=== Section Start ===

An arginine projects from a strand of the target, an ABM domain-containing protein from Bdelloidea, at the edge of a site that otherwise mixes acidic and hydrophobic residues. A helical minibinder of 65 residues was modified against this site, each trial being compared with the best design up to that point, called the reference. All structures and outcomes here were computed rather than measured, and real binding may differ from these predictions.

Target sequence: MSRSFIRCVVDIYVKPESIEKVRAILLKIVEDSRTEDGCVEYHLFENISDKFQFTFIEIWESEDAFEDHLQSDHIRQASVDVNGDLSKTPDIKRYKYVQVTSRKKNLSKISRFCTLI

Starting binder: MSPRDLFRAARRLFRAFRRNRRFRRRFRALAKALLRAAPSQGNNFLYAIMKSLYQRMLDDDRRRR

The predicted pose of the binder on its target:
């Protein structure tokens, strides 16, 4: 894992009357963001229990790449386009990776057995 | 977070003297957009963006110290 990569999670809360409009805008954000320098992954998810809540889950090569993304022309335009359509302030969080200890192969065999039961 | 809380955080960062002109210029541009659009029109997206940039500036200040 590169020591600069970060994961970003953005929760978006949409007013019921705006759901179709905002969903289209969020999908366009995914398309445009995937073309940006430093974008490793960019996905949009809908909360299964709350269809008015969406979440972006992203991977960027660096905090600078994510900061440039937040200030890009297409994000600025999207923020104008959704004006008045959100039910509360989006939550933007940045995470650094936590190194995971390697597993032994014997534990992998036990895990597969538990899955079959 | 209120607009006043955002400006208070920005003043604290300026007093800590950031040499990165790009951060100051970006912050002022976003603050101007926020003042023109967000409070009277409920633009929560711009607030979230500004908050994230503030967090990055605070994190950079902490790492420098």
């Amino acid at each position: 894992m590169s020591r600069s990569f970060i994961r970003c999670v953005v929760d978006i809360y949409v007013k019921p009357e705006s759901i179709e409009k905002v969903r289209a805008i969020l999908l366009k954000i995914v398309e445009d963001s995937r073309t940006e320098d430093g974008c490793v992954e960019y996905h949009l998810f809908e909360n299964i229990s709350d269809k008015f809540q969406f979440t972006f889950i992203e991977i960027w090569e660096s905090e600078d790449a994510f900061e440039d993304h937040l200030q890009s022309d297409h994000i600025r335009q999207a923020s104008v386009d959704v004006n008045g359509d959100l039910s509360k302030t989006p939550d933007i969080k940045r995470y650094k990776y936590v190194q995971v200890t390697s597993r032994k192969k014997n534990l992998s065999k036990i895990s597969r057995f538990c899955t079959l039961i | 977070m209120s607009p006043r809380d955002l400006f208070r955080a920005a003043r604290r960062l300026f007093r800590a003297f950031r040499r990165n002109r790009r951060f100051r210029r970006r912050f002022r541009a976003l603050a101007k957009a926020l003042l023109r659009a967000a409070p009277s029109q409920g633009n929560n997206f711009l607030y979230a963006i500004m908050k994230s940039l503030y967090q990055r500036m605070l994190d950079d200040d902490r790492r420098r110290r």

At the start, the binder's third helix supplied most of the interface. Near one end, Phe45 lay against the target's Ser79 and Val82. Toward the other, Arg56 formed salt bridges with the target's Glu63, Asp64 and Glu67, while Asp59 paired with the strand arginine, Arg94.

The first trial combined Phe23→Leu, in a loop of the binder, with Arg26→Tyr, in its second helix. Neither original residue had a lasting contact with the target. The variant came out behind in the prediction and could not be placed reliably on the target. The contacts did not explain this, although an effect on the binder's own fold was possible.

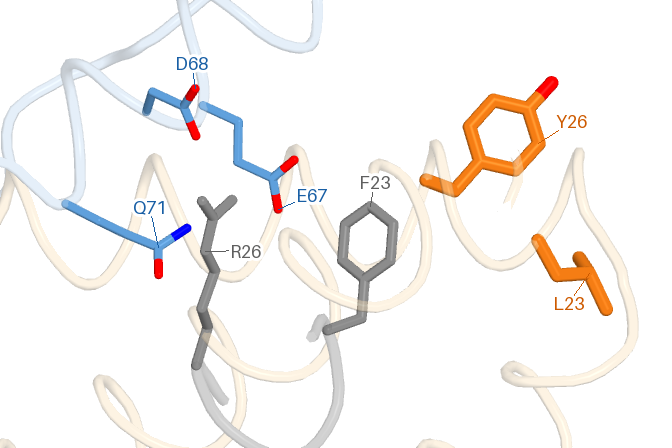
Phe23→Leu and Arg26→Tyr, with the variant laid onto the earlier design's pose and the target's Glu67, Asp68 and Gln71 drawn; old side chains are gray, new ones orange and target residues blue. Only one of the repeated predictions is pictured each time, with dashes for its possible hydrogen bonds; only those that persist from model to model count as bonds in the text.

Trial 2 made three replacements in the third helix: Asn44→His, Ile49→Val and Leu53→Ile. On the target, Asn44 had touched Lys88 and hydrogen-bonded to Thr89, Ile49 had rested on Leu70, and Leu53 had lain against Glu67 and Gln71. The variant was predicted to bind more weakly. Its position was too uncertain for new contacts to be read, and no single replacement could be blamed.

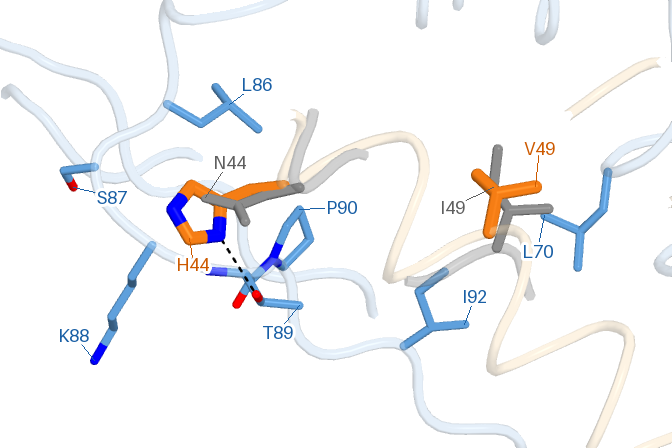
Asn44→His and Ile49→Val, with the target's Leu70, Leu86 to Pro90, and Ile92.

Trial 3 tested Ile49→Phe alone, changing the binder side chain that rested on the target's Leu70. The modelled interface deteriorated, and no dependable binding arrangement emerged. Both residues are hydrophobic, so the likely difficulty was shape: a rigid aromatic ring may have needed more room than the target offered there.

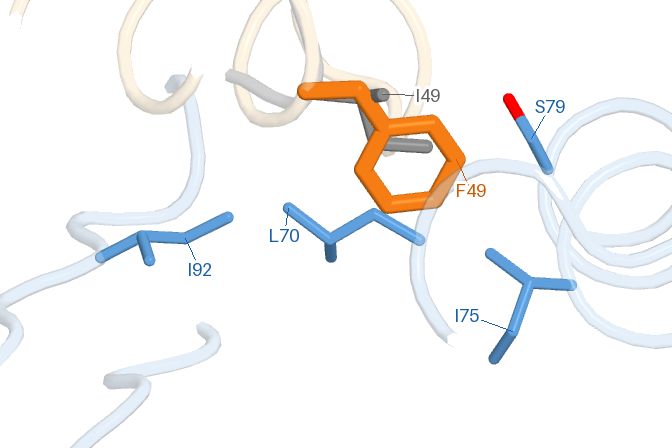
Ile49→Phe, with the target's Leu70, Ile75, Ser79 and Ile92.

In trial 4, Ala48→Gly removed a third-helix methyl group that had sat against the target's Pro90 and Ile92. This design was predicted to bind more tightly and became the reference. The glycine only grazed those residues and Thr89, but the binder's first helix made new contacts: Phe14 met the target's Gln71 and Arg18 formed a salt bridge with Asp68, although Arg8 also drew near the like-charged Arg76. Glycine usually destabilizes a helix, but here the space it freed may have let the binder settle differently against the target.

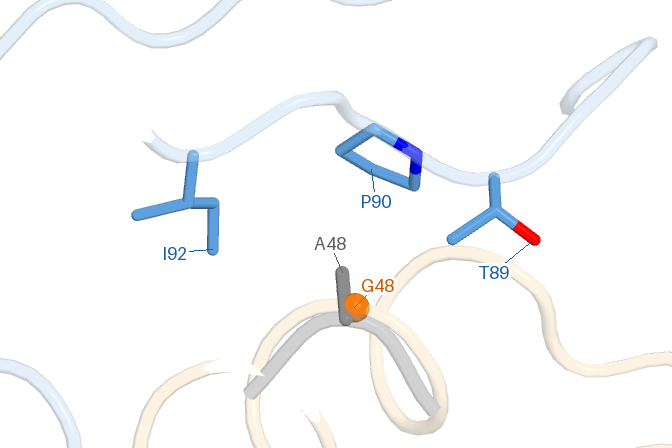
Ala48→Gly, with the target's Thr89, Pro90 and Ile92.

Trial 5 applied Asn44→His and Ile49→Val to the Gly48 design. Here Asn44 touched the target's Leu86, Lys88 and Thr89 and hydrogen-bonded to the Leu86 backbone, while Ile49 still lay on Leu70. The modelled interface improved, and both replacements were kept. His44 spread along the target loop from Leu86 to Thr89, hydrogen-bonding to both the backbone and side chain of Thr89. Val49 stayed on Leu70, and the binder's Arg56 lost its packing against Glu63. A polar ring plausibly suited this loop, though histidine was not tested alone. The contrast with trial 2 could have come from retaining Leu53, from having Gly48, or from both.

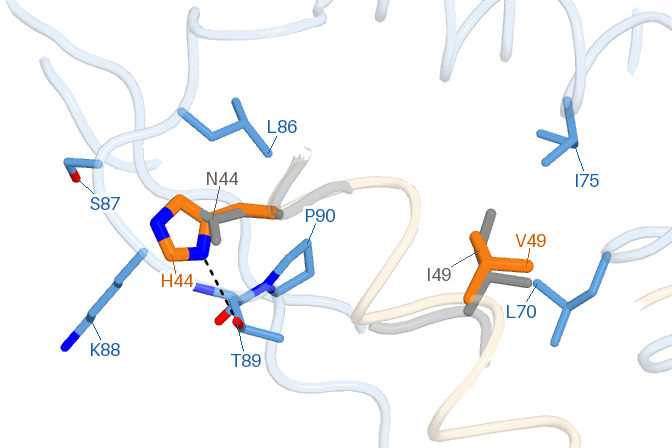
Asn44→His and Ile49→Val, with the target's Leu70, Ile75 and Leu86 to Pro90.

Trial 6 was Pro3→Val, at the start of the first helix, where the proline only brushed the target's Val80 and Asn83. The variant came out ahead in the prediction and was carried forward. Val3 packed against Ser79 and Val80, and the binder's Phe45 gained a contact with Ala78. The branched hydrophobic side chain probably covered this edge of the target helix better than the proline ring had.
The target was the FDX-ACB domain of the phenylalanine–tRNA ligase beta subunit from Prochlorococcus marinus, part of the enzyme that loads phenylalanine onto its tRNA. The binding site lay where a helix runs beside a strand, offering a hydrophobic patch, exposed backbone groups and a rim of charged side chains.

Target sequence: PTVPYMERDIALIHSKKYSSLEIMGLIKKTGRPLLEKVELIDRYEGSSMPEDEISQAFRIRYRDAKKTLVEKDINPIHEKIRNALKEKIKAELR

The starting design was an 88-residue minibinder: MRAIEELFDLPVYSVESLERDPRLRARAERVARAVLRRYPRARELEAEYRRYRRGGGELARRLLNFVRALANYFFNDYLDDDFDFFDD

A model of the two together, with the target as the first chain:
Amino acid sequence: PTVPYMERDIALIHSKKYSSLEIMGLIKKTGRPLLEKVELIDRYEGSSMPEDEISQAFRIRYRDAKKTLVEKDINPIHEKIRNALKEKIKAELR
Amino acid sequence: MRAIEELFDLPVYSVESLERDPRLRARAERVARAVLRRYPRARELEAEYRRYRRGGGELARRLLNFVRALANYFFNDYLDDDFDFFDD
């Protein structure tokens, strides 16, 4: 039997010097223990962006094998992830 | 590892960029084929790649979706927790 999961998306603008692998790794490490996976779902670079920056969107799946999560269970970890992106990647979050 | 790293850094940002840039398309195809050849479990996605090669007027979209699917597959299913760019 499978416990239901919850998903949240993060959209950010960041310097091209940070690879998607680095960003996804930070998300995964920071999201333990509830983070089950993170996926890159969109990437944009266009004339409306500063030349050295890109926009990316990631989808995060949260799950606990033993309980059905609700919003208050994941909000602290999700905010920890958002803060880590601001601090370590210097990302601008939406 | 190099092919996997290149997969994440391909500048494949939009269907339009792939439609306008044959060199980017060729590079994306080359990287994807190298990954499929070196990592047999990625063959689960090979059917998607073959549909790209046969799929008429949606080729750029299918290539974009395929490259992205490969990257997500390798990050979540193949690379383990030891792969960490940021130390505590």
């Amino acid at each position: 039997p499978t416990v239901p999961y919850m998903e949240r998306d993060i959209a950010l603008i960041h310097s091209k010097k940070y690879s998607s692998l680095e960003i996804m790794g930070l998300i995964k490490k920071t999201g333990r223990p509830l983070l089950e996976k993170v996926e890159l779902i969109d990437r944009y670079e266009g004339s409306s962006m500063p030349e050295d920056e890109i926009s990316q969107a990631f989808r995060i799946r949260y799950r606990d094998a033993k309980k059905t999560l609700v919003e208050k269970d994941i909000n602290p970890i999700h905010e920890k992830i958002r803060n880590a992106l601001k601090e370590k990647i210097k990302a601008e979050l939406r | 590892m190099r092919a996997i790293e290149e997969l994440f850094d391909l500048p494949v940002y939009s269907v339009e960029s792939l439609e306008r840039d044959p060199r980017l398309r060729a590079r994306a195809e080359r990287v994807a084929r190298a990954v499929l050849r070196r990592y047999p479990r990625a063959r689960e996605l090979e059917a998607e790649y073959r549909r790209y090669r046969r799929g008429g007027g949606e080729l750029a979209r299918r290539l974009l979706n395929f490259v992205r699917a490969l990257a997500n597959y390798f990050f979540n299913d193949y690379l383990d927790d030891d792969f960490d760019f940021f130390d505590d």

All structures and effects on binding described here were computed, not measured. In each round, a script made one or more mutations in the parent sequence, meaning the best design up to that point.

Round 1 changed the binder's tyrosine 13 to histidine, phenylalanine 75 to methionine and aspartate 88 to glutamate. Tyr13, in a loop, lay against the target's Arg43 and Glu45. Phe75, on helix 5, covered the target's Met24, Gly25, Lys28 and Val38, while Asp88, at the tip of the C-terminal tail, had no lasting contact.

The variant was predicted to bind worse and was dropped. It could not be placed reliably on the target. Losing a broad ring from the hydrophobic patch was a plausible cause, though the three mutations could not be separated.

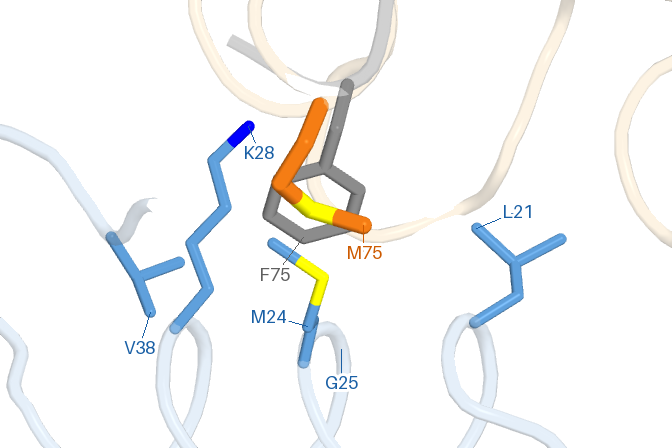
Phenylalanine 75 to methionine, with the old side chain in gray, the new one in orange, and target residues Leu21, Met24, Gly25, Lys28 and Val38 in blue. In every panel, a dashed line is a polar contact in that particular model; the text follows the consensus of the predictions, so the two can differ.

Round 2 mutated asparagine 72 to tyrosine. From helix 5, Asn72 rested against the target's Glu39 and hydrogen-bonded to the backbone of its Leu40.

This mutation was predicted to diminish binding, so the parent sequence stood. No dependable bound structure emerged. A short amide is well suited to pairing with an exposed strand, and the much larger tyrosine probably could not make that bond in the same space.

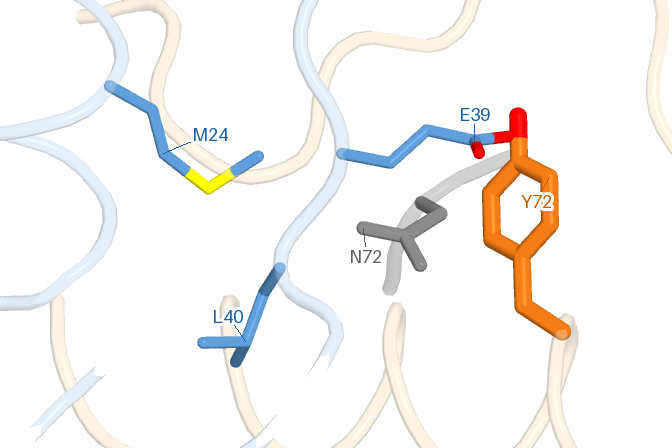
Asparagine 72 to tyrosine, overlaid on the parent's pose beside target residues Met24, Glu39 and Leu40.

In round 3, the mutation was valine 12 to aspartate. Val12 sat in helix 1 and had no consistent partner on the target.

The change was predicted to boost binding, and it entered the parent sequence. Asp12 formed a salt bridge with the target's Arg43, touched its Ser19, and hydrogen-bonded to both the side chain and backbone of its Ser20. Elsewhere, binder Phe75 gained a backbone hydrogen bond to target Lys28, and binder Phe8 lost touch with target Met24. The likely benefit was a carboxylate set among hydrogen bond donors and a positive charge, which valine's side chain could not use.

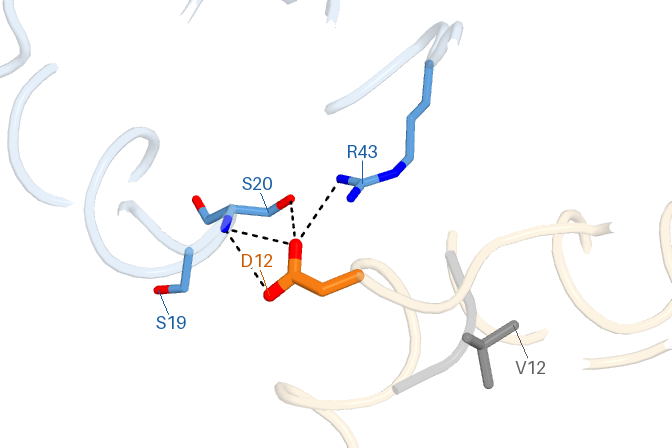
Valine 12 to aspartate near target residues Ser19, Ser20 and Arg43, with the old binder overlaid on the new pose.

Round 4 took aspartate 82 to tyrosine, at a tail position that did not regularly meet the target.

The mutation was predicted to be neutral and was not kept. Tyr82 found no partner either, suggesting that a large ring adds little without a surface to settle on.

=== Section End ===

- **Task goal**:
Only the lines from the beginning of the material above through the line with "16, 4: 894992009357963001229990790449386009990776057995" are wanted; extract them exactly.

- **Solution for this task**:
An arginine projects from a strand of the target, an ABM domain-containing protein from Bdelloidea, at the edge of a site that otherwise mixes acidic and hydrophobic residues. A helical minibinder of 65 residues was modified against this site, each trial being compared with the best design up to that point, called the reference. All structures and outcomes here were computed rather than measured, and real binding may differ from these predictions.

Target sequence: MSRSFIRCVVDIYVKPESIEKVRAILLKIVEDSRTEDGCVEYHLFENISDKFQFTFIEIWESEDAFEDHLQSDHIRQASVDVNGDLSKTPDIKRYKYVQVTSRKKNLSKISRFCTLI

Starting binder: MSPRDLFRAARRLFRAFRRNRRFRRRFRALAKALLRAAPSQGNNFLYAIMKSLYQRMLDDDRRRR

The predicted pose of the binder on its target:
């Protein structure tokens, strides 16, 4: 894992009357963001229990790449386009990776057995 | 977070003297957009963006110290 990569999670809360409009805008954000320098992954998810809540889950090569993304022309335009359509302030969080200890192969065999039961 | 809380955080960062002109210029541009659009029109997206940039500036200040 590169020591600069970060994961970003953005929760978006949409007013019921705006759901179709905002969903289209969020999908366009995914398309445009995937073309940006430093974008490793960019996905949009809908909360299964709350269809008015969406979440972006992203991977960027660096905090600078994510900061440039937040200030890009297409994000600025999207923020104008959704004006008045959100039910509360989006939550933007940045995470650094936590190194995971390697597993032994014997534990992998036990895990597969538990899955079959 | 209120607009006043955002400006208070920005003043604290300026007093800590950031040499990165790009951060100051970006912050002022976003603050101007926020003042023109967000409070009277409920633009929560711009607030979230500004908050994230503030967090990055605070994190950079902490790492420098």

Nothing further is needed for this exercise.